Entries taken from a collection
————

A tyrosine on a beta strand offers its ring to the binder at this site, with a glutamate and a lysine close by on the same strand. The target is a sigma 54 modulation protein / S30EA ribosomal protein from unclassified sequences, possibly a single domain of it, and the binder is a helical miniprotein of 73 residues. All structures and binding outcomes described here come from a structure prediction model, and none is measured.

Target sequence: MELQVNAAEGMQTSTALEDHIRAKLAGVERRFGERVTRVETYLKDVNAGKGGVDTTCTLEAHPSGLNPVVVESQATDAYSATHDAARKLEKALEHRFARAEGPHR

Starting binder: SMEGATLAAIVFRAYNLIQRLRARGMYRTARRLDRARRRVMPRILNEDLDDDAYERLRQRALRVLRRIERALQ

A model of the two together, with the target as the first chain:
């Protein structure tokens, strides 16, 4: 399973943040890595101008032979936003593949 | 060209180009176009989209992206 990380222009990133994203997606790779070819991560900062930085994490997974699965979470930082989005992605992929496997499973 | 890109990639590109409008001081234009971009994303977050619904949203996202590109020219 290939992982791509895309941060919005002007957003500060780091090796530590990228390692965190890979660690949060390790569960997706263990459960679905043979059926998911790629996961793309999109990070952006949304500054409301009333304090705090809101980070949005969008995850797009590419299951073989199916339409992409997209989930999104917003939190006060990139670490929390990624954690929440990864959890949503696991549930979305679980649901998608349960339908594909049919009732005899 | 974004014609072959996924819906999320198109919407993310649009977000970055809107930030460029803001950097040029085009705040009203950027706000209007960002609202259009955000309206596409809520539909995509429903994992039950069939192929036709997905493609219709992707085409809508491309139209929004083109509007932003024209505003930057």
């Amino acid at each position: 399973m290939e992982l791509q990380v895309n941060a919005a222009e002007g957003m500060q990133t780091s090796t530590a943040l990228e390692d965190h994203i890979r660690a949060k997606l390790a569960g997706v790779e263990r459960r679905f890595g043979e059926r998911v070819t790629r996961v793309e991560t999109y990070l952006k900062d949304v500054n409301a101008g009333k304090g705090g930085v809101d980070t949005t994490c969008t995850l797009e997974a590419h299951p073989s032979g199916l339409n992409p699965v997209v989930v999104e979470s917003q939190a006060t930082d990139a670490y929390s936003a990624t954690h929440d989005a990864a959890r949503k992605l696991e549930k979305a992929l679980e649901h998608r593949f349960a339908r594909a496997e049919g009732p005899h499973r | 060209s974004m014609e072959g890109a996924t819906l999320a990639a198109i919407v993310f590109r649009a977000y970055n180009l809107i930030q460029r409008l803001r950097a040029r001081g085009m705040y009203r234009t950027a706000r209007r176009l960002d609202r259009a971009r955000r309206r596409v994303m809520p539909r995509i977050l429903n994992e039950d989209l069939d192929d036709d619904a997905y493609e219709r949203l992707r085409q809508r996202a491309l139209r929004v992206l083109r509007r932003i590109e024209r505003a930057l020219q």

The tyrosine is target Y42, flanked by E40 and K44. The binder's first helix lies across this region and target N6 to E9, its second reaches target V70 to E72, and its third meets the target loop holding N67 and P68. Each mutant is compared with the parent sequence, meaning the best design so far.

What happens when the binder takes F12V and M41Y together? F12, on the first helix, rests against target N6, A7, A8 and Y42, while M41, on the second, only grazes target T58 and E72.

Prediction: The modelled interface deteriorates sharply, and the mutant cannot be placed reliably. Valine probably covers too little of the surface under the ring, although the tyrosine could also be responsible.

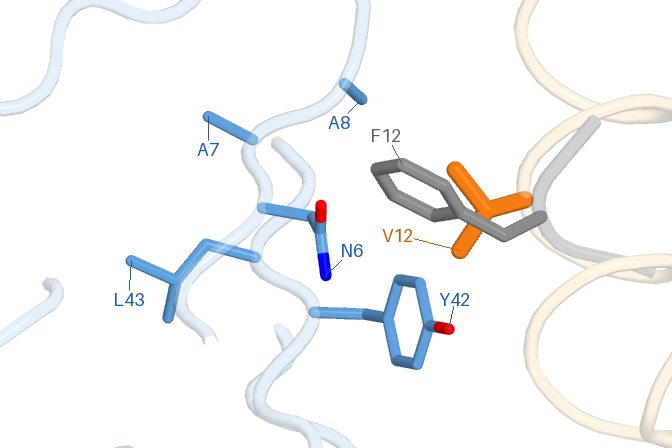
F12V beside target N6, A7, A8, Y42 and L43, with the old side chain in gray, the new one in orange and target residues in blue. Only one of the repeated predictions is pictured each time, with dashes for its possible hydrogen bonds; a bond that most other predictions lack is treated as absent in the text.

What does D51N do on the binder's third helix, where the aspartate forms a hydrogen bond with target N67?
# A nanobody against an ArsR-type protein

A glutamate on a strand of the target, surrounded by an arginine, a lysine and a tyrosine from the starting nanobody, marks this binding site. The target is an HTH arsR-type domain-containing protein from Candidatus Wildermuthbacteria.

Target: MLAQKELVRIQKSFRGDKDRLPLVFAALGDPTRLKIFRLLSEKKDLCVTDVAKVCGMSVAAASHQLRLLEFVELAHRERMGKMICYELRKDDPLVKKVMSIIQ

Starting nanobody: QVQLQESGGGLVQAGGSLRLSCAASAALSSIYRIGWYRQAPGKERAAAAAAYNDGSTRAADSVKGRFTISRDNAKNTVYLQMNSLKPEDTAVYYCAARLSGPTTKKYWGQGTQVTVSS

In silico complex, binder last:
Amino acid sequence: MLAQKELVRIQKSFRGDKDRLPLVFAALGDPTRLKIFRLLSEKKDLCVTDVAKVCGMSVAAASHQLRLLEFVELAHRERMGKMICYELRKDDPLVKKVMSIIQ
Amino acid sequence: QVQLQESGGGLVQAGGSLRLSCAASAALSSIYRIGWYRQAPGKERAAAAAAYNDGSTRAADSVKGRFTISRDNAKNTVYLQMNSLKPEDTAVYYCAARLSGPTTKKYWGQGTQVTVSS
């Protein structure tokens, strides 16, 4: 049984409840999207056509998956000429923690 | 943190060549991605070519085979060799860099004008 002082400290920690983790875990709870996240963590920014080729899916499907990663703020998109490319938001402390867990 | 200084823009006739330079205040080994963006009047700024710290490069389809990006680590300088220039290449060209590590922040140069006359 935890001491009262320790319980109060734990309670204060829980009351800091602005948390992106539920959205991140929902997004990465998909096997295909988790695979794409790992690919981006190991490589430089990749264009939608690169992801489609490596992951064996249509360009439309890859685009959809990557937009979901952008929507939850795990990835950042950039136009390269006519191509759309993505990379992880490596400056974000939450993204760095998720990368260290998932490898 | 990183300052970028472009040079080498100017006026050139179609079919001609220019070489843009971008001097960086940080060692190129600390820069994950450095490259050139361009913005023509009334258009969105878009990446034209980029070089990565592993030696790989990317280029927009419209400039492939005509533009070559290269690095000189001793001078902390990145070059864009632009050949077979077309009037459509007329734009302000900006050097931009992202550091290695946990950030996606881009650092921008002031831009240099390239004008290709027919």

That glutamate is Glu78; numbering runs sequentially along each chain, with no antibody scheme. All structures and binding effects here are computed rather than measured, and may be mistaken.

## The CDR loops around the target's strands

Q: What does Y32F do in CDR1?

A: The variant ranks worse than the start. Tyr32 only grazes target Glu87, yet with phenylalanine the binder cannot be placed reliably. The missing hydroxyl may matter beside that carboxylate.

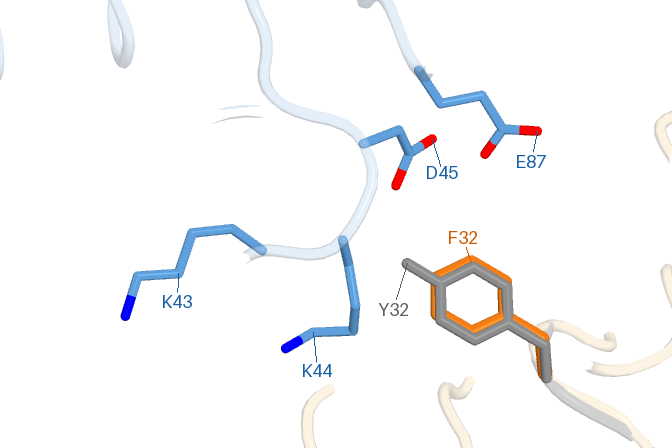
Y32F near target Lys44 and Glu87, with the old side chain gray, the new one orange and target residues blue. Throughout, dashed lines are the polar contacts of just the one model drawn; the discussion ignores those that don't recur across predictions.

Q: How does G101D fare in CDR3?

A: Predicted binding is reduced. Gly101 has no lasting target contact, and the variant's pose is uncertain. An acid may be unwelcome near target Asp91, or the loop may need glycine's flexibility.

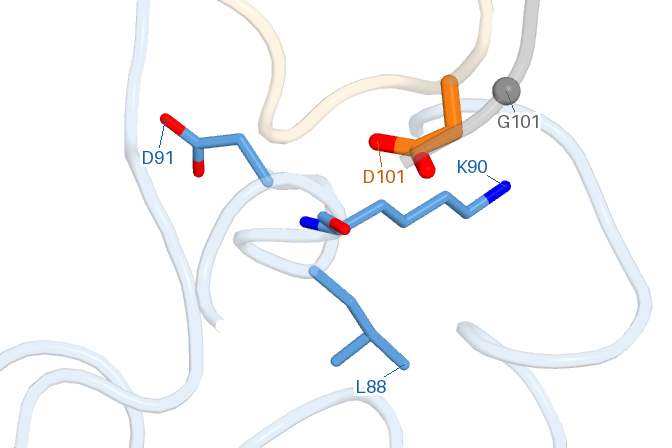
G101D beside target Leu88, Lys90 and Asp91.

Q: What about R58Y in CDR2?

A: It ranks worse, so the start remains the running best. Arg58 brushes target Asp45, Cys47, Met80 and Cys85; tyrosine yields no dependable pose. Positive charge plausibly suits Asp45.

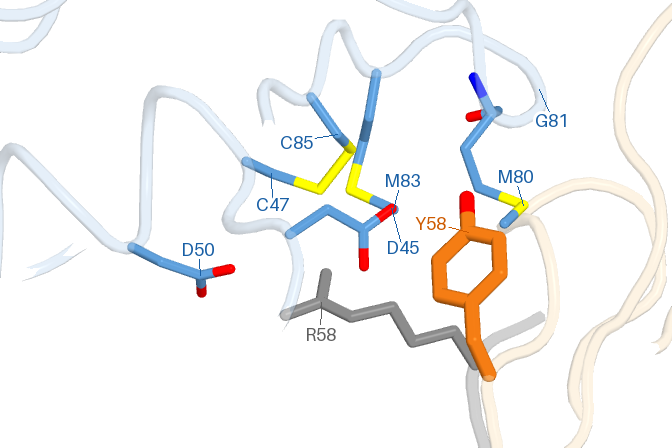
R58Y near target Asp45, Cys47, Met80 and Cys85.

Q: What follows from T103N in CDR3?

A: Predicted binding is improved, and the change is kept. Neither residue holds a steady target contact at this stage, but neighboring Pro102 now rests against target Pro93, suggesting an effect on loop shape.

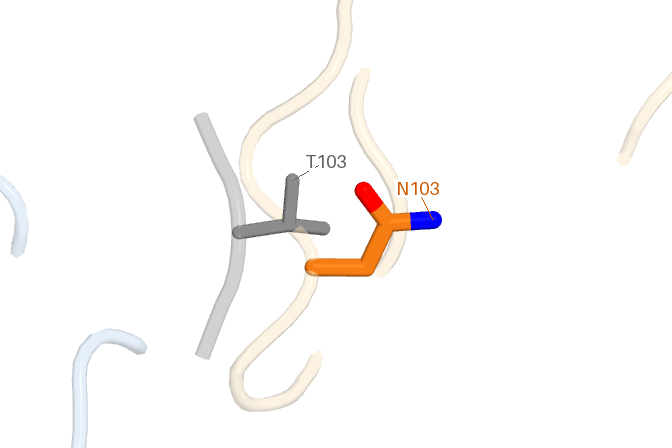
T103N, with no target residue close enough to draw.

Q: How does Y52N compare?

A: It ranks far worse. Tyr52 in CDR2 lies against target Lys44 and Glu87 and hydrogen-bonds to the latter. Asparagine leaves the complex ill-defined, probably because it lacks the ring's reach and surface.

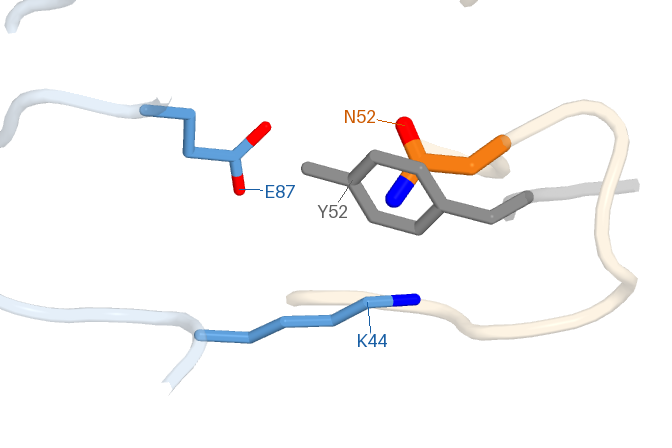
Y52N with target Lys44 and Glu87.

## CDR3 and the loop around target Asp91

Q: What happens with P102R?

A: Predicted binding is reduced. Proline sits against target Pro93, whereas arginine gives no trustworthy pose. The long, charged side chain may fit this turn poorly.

————

▶ TASK ITEM: Look through the data above for the string "hydrogen" and copy every line where it appears.

▶ RESPONSE BOX:
F12V beside target N6, A7, A8, Y42 and L43, with the old side chain in gray, the new one in orange and target residues in blue. Only one of the repeated predictions is pictured each time, with dashes for its possible hydrogen bonds; a bond that most other predictions lack is treated as absent in the text.
What does D51N do on the binder's third helix, where the aspartate forms a hydrogen bond with target N67?
A: It ranks far worse. Tyr52 in CDR2 lies against target Lys44 and Glu87 and hydrogen-bonds to the latter. Asparagine leaves the complex ill-defined, probably because it lacks the ring's reach and surface.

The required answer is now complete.